Exercise: Output only how many lines below contain "helices".

Working data:

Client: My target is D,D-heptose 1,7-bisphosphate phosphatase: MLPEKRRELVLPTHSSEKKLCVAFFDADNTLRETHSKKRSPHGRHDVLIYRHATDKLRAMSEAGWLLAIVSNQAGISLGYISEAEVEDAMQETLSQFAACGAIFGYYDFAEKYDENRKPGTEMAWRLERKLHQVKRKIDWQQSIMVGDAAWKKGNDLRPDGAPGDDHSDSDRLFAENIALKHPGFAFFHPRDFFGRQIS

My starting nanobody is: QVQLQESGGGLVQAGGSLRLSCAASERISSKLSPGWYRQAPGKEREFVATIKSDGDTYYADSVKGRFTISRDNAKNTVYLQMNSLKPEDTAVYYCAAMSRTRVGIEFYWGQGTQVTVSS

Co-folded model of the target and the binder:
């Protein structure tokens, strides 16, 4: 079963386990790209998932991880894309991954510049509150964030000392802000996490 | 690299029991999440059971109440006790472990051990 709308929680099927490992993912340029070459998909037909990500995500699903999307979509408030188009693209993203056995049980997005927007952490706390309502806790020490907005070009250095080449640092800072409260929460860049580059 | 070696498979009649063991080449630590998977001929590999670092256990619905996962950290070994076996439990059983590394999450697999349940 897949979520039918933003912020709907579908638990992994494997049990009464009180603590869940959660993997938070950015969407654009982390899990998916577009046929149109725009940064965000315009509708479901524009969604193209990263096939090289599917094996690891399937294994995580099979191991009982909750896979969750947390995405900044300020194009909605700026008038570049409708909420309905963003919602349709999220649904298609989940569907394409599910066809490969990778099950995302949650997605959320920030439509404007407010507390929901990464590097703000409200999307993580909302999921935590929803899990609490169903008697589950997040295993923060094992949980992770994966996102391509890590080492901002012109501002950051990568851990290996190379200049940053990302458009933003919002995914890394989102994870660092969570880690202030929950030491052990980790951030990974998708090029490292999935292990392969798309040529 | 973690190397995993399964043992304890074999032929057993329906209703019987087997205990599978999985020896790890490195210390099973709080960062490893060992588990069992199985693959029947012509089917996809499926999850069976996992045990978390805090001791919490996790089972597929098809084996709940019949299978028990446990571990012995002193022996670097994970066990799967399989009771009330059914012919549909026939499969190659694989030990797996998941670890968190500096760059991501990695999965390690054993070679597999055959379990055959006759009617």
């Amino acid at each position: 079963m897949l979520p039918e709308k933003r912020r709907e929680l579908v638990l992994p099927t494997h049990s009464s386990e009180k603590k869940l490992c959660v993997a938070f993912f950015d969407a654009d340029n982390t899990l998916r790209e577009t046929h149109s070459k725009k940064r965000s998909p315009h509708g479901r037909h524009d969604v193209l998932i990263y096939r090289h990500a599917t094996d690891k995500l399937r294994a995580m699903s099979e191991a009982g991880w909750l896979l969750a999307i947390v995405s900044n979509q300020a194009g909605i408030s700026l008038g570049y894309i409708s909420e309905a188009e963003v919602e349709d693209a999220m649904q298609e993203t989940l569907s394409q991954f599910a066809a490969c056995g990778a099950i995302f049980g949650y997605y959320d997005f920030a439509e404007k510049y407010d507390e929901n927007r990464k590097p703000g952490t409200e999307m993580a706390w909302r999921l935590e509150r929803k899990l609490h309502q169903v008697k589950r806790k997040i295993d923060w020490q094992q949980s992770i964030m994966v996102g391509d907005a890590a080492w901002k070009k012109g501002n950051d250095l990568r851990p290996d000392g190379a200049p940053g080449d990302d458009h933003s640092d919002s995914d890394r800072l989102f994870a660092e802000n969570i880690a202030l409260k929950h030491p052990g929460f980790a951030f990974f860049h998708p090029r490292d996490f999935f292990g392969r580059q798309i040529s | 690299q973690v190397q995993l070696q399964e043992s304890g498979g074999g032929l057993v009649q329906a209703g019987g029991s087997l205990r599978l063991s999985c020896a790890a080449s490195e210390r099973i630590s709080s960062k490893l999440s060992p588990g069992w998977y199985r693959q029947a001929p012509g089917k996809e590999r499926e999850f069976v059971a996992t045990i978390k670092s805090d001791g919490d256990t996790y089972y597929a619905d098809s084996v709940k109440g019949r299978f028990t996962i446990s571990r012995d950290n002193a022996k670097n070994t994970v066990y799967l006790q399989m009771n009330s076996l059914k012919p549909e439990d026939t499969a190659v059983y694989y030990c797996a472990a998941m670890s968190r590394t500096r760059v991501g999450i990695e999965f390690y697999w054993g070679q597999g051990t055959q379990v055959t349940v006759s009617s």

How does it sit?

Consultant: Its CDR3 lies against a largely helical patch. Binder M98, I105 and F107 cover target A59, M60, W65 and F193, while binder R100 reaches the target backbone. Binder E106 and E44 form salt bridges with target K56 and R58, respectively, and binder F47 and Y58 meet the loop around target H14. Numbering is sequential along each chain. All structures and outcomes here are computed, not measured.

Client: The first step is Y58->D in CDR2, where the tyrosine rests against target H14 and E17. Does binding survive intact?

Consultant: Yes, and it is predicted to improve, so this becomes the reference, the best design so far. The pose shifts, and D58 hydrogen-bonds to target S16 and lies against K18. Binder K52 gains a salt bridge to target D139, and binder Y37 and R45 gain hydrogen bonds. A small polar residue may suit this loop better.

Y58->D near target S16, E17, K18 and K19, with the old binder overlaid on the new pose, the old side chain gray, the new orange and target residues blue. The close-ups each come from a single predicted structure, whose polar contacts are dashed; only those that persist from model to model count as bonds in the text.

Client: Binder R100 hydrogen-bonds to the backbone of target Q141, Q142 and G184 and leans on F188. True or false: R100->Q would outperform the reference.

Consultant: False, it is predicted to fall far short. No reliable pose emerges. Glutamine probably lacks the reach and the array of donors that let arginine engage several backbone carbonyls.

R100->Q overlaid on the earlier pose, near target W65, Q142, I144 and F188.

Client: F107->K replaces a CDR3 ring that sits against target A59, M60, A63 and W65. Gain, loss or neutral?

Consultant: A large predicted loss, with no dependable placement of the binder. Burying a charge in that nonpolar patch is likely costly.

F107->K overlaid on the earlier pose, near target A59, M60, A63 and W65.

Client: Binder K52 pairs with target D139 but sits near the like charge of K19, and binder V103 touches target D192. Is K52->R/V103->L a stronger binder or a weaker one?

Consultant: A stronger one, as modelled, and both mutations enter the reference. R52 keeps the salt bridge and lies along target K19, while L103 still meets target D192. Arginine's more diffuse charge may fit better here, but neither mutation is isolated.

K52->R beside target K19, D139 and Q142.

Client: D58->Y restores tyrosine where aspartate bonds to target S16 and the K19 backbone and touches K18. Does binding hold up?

--

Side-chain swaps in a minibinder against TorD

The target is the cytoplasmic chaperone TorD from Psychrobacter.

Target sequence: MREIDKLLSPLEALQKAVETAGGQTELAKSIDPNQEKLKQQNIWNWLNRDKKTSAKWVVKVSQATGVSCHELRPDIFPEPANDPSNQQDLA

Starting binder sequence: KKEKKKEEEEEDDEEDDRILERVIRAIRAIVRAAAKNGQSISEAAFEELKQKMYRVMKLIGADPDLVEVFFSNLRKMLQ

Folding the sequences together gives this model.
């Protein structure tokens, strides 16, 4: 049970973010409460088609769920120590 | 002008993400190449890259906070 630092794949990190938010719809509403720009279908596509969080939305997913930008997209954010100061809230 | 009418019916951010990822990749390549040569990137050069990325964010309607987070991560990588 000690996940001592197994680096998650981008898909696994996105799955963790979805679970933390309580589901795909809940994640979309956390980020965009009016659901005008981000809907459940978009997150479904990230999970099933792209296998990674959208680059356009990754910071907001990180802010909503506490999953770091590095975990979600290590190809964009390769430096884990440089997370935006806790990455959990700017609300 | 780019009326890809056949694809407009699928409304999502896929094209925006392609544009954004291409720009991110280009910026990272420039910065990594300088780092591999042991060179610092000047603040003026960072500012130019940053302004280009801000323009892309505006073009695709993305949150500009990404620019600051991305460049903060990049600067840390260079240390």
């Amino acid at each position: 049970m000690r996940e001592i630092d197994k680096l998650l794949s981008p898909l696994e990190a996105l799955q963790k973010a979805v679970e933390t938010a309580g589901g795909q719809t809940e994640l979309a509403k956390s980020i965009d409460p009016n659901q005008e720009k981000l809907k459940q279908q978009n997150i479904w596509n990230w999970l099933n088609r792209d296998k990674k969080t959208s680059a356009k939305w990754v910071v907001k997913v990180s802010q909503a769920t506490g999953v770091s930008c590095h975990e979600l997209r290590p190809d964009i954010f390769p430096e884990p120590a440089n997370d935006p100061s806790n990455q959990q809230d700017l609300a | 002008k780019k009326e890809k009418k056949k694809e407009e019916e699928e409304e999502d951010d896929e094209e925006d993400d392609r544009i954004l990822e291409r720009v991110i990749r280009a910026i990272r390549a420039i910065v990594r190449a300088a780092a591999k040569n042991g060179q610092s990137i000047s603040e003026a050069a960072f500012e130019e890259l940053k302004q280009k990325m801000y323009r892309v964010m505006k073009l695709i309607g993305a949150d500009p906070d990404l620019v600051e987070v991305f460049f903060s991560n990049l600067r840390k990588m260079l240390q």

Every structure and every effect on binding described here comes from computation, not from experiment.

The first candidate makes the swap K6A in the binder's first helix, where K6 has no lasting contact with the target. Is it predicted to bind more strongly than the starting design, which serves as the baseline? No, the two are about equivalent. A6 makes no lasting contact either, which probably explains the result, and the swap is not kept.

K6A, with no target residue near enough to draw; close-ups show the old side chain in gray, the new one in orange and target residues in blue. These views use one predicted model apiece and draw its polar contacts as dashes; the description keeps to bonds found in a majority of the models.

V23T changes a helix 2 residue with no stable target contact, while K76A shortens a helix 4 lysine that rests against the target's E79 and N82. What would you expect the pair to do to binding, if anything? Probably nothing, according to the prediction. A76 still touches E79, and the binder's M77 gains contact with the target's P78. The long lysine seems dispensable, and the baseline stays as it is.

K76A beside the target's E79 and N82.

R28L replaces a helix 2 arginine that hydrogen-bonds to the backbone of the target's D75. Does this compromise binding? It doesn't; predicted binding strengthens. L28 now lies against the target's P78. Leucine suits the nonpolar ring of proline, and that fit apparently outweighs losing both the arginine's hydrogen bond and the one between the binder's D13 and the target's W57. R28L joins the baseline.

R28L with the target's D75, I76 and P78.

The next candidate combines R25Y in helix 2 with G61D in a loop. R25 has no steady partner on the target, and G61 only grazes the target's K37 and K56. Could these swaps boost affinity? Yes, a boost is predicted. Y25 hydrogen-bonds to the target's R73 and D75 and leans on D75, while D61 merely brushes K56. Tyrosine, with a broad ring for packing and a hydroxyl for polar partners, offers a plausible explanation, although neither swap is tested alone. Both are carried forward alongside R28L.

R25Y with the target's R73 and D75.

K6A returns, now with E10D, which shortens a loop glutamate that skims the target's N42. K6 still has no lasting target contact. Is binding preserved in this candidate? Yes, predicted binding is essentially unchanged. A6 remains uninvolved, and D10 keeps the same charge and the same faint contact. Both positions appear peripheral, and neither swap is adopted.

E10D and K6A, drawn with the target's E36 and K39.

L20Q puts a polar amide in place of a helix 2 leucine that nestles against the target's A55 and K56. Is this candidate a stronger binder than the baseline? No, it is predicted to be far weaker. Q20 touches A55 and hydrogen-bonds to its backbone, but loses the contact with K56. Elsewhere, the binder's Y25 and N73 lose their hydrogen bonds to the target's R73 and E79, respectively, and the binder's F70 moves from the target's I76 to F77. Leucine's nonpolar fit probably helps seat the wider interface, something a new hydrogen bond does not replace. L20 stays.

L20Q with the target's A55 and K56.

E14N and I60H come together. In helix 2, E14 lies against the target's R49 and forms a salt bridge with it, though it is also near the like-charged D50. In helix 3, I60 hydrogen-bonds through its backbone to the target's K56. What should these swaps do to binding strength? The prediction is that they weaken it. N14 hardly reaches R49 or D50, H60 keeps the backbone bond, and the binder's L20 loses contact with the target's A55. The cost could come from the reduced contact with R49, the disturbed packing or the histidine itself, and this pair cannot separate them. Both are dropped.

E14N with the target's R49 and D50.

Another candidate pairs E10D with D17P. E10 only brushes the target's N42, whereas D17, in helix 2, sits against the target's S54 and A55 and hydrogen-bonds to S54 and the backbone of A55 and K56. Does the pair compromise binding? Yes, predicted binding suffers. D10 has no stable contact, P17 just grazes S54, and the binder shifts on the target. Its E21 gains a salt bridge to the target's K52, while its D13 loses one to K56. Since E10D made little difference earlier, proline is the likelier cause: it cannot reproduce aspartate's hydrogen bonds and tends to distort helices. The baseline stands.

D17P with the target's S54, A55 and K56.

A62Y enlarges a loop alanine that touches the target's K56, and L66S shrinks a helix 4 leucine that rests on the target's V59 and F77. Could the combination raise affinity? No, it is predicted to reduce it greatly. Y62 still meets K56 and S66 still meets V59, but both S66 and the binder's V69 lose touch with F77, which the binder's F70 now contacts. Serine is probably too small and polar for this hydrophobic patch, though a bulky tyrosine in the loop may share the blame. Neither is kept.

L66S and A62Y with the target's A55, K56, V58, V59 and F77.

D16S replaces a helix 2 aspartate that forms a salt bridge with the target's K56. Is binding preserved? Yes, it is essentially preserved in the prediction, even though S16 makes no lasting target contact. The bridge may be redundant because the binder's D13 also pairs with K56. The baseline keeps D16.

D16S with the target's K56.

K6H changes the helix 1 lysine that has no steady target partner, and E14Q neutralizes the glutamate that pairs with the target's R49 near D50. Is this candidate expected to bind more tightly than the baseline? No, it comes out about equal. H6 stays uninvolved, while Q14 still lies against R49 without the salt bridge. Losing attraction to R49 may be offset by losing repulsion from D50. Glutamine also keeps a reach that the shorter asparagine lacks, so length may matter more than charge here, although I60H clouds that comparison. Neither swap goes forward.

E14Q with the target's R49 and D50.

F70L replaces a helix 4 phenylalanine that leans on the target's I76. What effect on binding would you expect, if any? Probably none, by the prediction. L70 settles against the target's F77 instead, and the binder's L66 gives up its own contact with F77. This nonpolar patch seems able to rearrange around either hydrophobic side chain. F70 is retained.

---

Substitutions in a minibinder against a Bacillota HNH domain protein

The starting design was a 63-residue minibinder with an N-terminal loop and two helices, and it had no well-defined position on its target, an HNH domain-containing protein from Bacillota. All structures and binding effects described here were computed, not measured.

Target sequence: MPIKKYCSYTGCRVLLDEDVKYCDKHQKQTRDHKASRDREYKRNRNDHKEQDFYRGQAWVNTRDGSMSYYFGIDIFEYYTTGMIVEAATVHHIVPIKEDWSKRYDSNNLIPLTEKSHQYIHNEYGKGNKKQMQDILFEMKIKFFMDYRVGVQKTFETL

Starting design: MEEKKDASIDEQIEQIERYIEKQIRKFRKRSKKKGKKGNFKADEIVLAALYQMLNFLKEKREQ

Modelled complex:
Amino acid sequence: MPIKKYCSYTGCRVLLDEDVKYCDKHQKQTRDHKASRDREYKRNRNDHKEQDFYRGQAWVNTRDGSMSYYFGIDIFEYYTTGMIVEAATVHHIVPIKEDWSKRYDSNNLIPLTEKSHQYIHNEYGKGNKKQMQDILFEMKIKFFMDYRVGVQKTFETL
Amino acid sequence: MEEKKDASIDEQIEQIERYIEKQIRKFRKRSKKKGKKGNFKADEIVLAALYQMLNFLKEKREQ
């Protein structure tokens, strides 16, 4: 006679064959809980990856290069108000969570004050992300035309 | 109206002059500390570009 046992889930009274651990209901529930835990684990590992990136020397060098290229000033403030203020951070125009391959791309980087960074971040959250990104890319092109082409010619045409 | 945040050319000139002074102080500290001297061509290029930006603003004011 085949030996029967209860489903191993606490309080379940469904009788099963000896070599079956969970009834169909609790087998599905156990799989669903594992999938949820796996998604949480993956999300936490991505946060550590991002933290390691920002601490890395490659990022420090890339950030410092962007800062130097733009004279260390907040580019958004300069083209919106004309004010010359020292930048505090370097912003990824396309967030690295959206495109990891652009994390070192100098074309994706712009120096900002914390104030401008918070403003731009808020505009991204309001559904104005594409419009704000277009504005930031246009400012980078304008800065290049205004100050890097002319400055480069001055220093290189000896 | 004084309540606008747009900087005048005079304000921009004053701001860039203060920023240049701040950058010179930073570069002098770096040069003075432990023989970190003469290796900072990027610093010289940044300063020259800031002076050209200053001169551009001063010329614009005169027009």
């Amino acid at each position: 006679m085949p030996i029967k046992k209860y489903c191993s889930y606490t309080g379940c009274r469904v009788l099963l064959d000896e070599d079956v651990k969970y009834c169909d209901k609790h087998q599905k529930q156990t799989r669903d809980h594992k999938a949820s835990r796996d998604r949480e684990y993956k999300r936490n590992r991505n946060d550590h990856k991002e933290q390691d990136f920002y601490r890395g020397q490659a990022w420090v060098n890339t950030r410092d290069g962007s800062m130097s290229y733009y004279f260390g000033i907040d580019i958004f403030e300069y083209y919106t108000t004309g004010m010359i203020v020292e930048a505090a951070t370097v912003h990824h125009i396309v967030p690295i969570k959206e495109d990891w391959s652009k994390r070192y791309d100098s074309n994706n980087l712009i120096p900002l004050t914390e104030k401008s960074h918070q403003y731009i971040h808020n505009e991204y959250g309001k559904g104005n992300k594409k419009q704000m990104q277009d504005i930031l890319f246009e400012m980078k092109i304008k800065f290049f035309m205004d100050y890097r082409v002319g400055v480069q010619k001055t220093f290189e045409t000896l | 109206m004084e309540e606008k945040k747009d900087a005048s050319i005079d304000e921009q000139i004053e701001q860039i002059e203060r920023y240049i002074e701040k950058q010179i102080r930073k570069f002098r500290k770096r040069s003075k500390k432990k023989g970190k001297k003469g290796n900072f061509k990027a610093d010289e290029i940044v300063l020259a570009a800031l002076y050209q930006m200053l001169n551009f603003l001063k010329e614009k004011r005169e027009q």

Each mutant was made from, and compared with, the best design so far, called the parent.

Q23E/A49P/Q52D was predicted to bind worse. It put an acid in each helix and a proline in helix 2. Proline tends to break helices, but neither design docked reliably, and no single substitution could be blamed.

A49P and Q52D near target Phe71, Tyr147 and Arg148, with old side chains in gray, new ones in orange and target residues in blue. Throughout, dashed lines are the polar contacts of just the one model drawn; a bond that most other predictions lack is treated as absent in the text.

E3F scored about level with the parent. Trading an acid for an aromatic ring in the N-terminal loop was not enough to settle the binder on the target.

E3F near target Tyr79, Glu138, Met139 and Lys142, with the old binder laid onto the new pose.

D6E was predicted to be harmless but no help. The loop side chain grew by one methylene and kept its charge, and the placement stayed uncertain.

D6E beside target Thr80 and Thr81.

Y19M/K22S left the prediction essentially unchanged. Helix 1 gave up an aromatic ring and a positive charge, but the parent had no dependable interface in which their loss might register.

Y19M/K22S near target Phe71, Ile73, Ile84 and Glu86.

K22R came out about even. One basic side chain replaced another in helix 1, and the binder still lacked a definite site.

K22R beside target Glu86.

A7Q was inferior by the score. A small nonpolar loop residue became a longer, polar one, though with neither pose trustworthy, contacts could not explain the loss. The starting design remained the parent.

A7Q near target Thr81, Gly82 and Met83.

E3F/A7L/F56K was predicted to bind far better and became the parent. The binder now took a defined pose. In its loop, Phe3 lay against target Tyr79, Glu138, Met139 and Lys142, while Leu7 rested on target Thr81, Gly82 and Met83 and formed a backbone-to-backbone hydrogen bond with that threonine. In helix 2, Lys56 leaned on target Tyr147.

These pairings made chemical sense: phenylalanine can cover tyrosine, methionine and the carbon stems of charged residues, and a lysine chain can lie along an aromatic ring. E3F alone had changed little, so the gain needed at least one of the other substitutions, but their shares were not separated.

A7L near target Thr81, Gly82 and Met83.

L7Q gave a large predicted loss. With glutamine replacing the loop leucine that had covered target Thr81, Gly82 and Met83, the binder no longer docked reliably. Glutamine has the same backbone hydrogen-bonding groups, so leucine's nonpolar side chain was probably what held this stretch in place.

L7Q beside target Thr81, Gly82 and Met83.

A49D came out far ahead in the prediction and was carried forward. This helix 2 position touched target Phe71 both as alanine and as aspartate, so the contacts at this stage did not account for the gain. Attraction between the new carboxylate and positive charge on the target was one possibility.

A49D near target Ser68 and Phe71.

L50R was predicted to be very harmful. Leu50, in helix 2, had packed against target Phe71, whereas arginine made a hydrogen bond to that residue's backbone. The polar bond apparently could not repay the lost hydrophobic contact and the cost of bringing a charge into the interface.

Answer section: 3